## Work order
Lift every line from the entries that includes the word "What".

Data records
□ □ □ □ □ □ □
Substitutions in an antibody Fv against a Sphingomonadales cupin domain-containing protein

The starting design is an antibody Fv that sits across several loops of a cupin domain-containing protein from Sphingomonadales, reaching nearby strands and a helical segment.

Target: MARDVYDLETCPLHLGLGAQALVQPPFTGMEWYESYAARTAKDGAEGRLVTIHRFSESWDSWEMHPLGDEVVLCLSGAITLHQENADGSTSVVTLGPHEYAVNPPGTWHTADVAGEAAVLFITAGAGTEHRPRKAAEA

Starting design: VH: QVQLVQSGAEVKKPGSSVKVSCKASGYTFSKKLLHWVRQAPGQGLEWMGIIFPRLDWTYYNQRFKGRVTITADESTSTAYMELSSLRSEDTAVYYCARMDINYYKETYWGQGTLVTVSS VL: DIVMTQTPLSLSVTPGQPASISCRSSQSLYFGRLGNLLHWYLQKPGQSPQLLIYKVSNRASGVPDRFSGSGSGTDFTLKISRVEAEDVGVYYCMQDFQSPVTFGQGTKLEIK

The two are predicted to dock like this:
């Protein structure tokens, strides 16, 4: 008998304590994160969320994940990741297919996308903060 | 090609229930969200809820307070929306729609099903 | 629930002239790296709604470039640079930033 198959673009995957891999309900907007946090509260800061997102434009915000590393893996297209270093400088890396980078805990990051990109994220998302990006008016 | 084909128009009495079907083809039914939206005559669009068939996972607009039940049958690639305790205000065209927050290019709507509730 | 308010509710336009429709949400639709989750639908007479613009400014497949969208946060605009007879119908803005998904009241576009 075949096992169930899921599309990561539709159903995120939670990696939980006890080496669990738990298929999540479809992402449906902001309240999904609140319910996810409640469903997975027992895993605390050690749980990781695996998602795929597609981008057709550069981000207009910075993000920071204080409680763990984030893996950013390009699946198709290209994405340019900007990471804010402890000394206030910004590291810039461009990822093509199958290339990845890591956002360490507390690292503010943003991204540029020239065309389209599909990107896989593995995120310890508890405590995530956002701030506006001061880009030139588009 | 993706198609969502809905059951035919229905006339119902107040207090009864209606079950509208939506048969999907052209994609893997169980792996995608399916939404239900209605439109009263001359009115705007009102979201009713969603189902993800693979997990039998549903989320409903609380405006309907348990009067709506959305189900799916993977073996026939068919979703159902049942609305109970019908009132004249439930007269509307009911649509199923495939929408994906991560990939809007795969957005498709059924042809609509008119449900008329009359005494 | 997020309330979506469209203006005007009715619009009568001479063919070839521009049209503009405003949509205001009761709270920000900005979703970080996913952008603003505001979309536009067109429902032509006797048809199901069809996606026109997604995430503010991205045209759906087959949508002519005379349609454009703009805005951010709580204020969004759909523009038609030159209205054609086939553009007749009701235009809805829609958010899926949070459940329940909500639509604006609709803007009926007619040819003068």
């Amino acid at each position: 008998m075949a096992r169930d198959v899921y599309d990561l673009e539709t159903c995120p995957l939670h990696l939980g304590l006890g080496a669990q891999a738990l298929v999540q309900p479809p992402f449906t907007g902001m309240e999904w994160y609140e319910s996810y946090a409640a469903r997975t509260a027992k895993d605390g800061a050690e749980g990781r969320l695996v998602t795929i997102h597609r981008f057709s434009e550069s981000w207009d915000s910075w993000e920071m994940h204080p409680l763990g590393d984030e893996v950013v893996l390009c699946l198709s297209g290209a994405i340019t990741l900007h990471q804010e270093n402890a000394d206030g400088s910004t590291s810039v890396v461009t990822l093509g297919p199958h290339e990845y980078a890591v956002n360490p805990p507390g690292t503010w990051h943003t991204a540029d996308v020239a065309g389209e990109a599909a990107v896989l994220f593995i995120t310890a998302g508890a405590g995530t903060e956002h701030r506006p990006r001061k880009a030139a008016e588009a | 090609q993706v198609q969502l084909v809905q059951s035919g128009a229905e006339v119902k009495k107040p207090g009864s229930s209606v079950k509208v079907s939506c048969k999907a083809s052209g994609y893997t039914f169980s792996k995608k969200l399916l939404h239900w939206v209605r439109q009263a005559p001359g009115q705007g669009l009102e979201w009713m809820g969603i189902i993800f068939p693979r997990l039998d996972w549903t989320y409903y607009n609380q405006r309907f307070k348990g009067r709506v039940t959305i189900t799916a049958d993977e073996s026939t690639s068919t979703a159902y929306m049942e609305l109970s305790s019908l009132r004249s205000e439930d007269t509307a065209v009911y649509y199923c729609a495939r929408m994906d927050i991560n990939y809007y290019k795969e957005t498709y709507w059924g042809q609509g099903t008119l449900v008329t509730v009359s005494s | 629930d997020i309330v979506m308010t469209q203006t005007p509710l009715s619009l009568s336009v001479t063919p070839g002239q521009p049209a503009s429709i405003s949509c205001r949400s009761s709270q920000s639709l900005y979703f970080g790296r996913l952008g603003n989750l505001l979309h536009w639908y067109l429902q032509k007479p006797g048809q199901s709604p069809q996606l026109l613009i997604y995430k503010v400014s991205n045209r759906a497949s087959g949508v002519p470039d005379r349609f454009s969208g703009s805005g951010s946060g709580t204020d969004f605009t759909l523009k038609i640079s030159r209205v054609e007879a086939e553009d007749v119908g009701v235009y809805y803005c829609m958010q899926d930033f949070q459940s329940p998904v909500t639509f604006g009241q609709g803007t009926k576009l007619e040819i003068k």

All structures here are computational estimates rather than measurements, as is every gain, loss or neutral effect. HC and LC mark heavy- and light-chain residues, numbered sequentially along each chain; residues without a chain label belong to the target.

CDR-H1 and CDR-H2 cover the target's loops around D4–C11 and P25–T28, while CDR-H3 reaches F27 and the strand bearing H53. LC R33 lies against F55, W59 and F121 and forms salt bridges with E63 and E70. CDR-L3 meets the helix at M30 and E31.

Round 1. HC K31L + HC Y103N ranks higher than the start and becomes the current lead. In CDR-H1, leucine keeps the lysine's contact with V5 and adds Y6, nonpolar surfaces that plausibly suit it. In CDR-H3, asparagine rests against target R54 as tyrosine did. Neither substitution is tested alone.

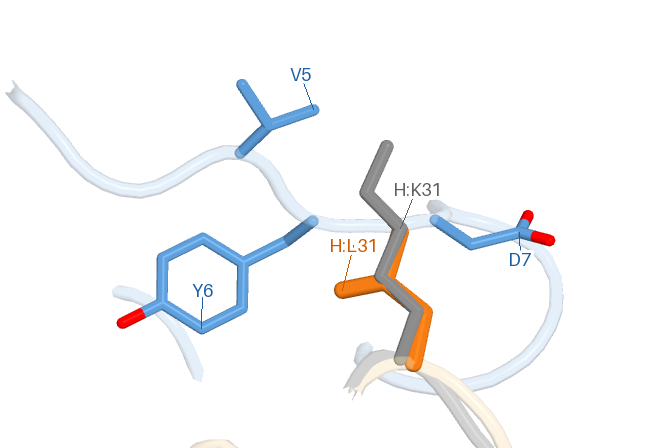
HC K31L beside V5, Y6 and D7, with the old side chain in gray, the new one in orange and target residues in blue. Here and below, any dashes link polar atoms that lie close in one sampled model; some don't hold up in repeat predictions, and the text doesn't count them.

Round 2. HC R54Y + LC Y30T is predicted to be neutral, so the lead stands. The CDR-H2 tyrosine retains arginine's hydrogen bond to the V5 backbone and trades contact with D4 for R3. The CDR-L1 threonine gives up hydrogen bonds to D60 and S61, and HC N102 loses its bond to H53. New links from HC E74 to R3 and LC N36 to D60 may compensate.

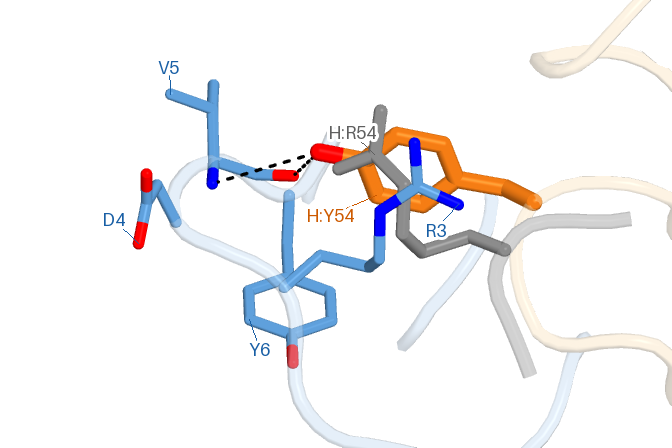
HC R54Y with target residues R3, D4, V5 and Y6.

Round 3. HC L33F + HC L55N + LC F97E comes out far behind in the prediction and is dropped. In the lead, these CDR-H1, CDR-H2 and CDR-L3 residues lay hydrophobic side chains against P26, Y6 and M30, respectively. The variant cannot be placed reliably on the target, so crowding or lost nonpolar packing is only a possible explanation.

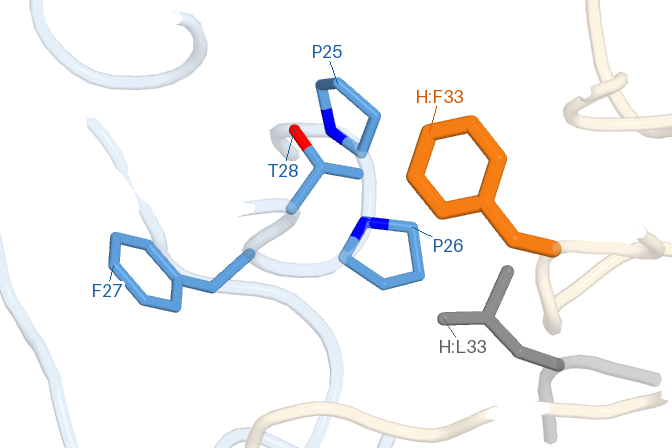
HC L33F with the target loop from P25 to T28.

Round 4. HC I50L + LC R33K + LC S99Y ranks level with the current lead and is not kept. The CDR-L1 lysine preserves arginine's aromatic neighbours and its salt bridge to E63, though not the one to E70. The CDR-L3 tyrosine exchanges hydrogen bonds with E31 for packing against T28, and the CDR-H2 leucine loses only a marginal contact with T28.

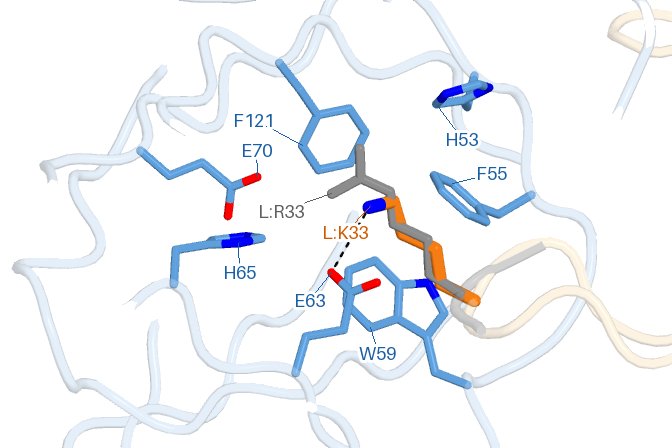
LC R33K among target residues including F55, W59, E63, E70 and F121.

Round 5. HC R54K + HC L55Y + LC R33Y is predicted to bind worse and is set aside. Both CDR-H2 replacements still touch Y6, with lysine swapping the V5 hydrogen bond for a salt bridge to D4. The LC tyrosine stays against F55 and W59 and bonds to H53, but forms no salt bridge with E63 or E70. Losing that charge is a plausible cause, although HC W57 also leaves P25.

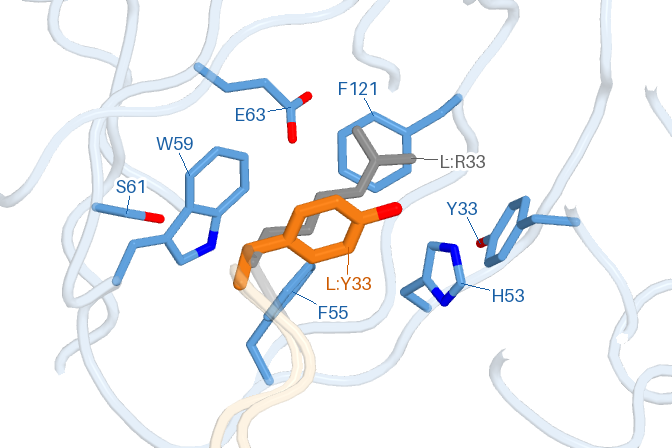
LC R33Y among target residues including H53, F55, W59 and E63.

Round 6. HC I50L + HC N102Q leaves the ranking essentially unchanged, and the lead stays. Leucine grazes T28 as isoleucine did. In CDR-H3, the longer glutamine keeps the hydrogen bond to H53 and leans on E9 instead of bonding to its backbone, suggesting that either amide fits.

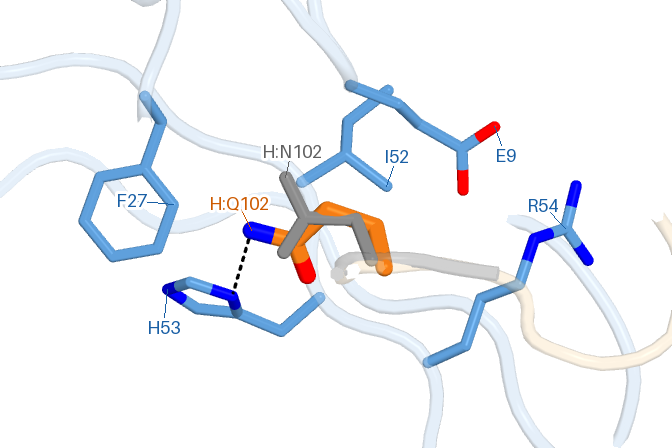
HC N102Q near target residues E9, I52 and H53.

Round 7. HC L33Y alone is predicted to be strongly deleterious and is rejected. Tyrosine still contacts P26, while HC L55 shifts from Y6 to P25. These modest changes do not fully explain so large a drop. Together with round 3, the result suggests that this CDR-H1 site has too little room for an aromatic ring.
□ □ □ □ □ □ □
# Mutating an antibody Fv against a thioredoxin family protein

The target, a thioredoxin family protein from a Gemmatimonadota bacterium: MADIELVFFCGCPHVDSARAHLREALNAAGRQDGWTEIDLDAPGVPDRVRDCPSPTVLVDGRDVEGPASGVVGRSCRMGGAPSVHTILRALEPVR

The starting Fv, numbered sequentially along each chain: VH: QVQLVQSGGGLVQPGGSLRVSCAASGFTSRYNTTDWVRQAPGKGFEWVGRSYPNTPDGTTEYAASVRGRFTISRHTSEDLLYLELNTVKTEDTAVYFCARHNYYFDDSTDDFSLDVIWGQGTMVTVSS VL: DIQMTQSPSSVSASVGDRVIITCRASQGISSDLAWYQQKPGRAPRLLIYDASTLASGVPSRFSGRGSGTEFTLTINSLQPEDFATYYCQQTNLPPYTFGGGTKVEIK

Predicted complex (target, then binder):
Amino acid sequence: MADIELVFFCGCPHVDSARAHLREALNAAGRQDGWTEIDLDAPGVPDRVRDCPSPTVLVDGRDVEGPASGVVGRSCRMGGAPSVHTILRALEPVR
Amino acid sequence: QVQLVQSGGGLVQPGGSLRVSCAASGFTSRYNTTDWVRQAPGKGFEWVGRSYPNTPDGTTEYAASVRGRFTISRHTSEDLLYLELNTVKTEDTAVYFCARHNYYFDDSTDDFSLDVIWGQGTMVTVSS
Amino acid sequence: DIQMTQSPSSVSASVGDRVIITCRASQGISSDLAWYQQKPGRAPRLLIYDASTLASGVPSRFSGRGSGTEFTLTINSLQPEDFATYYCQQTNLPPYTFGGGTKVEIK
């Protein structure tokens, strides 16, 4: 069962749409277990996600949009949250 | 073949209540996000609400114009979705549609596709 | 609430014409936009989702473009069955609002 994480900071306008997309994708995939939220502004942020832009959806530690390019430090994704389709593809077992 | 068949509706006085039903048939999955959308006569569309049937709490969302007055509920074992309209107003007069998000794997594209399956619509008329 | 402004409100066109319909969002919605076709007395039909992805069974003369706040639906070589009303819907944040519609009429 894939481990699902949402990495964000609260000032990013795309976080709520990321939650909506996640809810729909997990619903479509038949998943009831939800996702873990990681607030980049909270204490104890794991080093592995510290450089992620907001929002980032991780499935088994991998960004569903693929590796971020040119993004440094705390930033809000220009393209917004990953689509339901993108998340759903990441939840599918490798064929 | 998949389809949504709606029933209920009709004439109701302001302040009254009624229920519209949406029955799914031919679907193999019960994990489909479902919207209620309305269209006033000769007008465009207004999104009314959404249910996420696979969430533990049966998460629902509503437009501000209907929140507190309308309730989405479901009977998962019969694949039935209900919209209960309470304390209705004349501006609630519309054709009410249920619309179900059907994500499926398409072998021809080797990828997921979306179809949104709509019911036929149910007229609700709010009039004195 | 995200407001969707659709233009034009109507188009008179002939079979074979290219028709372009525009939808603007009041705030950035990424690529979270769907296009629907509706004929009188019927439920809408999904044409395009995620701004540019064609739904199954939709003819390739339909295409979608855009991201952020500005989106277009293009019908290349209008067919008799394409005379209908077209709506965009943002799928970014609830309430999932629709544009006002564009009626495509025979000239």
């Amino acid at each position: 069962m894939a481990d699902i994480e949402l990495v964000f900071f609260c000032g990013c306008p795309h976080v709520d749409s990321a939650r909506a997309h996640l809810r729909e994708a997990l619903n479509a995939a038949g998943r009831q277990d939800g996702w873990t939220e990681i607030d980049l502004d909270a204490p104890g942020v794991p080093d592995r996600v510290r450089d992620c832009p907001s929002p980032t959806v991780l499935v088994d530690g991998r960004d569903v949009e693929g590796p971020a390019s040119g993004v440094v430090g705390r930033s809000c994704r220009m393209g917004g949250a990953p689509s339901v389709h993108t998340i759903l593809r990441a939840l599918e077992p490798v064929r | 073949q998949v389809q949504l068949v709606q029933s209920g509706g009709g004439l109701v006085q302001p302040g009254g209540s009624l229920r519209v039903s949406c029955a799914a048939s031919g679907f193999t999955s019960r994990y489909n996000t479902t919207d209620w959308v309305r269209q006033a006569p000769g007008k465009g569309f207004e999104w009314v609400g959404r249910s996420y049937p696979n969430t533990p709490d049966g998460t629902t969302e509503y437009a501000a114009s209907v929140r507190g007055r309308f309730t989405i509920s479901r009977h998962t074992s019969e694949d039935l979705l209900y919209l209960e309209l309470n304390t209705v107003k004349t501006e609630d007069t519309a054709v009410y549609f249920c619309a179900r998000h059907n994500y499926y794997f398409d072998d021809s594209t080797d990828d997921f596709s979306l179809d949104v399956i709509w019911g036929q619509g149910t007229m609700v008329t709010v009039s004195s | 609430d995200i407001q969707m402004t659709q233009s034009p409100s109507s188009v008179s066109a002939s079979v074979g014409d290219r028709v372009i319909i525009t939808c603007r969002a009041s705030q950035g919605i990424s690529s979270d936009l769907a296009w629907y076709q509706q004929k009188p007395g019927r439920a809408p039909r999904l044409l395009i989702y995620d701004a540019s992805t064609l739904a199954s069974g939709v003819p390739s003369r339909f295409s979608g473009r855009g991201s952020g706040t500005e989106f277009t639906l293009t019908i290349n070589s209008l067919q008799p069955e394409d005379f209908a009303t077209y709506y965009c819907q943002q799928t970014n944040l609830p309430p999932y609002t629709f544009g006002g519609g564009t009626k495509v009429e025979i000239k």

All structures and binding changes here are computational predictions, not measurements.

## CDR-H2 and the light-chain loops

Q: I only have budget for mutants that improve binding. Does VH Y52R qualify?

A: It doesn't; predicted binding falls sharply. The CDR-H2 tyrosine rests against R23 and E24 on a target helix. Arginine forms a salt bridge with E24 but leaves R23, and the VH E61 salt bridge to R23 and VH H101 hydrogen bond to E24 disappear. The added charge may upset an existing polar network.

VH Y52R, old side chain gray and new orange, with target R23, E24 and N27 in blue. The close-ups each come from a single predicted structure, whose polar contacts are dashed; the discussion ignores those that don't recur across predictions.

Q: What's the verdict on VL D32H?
□ □ □ □ □ □ □
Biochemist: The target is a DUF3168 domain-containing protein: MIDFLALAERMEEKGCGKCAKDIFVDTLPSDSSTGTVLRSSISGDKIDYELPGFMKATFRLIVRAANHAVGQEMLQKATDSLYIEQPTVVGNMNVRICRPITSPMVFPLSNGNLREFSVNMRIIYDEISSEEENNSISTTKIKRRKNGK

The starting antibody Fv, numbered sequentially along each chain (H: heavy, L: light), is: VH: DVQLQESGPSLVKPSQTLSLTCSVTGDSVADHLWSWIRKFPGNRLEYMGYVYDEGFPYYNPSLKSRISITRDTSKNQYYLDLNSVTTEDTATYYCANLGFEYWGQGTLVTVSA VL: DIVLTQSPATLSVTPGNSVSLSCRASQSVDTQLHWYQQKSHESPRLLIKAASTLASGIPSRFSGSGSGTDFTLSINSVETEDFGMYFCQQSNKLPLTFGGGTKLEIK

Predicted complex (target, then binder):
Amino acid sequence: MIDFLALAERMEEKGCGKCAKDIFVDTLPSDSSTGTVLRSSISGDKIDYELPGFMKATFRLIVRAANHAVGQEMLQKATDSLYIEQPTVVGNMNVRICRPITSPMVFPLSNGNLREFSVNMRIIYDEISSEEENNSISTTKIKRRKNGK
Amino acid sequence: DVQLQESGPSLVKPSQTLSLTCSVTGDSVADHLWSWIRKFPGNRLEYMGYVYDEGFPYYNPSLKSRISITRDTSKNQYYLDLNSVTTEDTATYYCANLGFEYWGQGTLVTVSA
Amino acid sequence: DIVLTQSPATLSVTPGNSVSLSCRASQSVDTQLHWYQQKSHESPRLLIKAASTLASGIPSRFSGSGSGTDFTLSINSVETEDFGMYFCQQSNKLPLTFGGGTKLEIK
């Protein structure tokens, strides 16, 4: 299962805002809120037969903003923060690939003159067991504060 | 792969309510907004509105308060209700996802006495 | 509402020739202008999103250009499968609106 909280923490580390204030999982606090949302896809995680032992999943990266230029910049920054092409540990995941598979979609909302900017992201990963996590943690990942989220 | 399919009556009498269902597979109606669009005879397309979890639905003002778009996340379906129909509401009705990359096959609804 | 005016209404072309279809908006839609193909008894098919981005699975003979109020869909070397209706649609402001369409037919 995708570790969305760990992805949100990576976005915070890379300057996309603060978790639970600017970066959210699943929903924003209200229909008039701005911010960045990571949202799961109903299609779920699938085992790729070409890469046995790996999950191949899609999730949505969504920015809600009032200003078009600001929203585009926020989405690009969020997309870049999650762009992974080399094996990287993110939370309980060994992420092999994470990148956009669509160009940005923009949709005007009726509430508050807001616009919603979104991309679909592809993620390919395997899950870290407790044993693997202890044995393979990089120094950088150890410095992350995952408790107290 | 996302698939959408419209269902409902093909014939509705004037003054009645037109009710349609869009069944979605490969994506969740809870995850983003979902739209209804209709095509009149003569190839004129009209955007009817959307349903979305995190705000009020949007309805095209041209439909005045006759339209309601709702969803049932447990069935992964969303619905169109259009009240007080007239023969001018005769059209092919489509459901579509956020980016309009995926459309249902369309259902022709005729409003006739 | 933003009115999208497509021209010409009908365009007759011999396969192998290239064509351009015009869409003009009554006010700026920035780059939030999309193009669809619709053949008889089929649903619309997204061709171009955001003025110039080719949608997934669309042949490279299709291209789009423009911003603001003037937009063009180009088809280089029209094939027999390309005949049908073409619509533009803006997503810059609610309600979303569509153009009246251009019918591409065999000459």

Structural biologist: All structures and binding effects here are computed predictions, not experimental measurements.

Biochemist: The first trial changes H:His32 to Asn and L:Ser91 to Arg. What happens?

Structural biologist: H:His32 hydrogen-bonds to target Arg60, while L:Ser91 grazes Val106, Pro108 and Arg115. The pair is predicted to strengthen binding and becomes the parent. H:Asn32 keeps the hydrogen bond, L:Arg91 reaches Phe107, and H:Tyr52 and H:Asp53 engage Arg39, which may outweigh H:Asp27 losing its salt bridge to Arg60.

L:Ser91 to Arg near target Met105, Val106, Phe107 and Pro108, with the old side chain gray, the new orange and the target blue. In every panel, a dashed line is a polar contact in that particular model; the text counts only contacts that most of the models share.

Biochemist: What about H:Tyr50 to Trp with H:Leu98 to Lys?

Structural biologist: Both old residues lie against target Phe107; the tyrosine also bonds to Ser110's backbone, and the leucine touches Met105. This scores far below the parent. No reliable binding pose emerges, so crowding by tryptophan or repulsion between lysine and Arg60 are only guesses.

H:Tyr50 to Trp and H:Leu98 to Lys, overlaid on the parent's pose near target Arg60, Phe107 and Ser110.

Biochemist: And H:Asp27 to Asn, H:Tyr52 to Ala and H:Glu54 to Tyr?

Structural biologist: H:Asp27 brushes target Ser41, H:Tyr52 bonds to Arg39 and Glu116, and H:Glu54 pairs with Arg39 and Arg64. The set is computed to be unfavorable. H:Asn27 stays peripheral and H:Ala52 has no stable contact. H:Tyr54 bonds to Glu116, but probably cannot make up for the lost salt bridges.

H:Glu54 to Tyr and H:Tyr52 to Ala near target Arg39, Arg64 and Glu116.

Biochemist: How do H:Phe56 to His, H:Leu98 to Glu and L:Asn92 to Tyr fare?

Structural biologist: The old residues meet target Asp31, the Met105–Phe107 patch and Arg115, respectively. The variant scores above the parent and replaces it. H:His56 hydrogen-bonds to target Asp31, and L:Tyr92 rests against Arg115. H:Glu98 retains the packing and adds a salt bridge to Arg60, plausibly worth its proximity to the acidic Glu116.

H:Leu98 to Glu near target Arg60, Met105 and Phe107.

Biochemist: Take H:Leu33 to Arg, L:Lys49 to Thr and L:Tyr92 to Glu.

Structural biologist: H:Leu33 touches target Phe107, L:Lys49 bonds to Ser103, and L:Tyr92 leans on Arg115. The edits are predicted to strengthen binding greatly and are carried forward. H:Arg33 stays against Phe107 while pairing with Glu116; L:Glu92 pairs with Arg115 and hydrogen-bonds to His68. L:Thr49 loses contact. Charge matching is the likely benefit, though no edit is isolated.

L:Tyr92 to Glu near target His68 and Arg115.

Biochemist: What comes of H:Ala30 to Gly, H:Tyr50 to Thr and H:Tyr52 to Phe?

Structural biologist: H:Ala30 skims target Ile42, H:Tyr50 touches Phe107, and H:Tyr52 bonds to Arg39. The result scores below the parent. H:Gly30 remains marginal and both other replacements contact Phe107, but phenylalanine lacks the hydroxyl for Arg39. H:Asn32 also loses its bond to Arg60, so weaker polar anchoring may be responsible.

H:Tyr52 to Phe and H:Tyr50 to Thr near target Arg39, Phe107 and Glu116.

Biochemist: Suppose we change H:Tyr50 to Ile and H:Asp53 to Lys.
□ □ □ □ □ □ □
## Expected answer
Q: What's the verdict on VL D32H?
Biochemist: The first trial changes H:His32 to Asn and L:Ser91 to Arg. What happens?
Biochemist: What about H:Tyr50 to Trp with H:Leu98 to Lys?
Biochemist: What comes of H:Ala30 to Gly, H:Tyr50 to Thr and H:Tyr52 to Phe?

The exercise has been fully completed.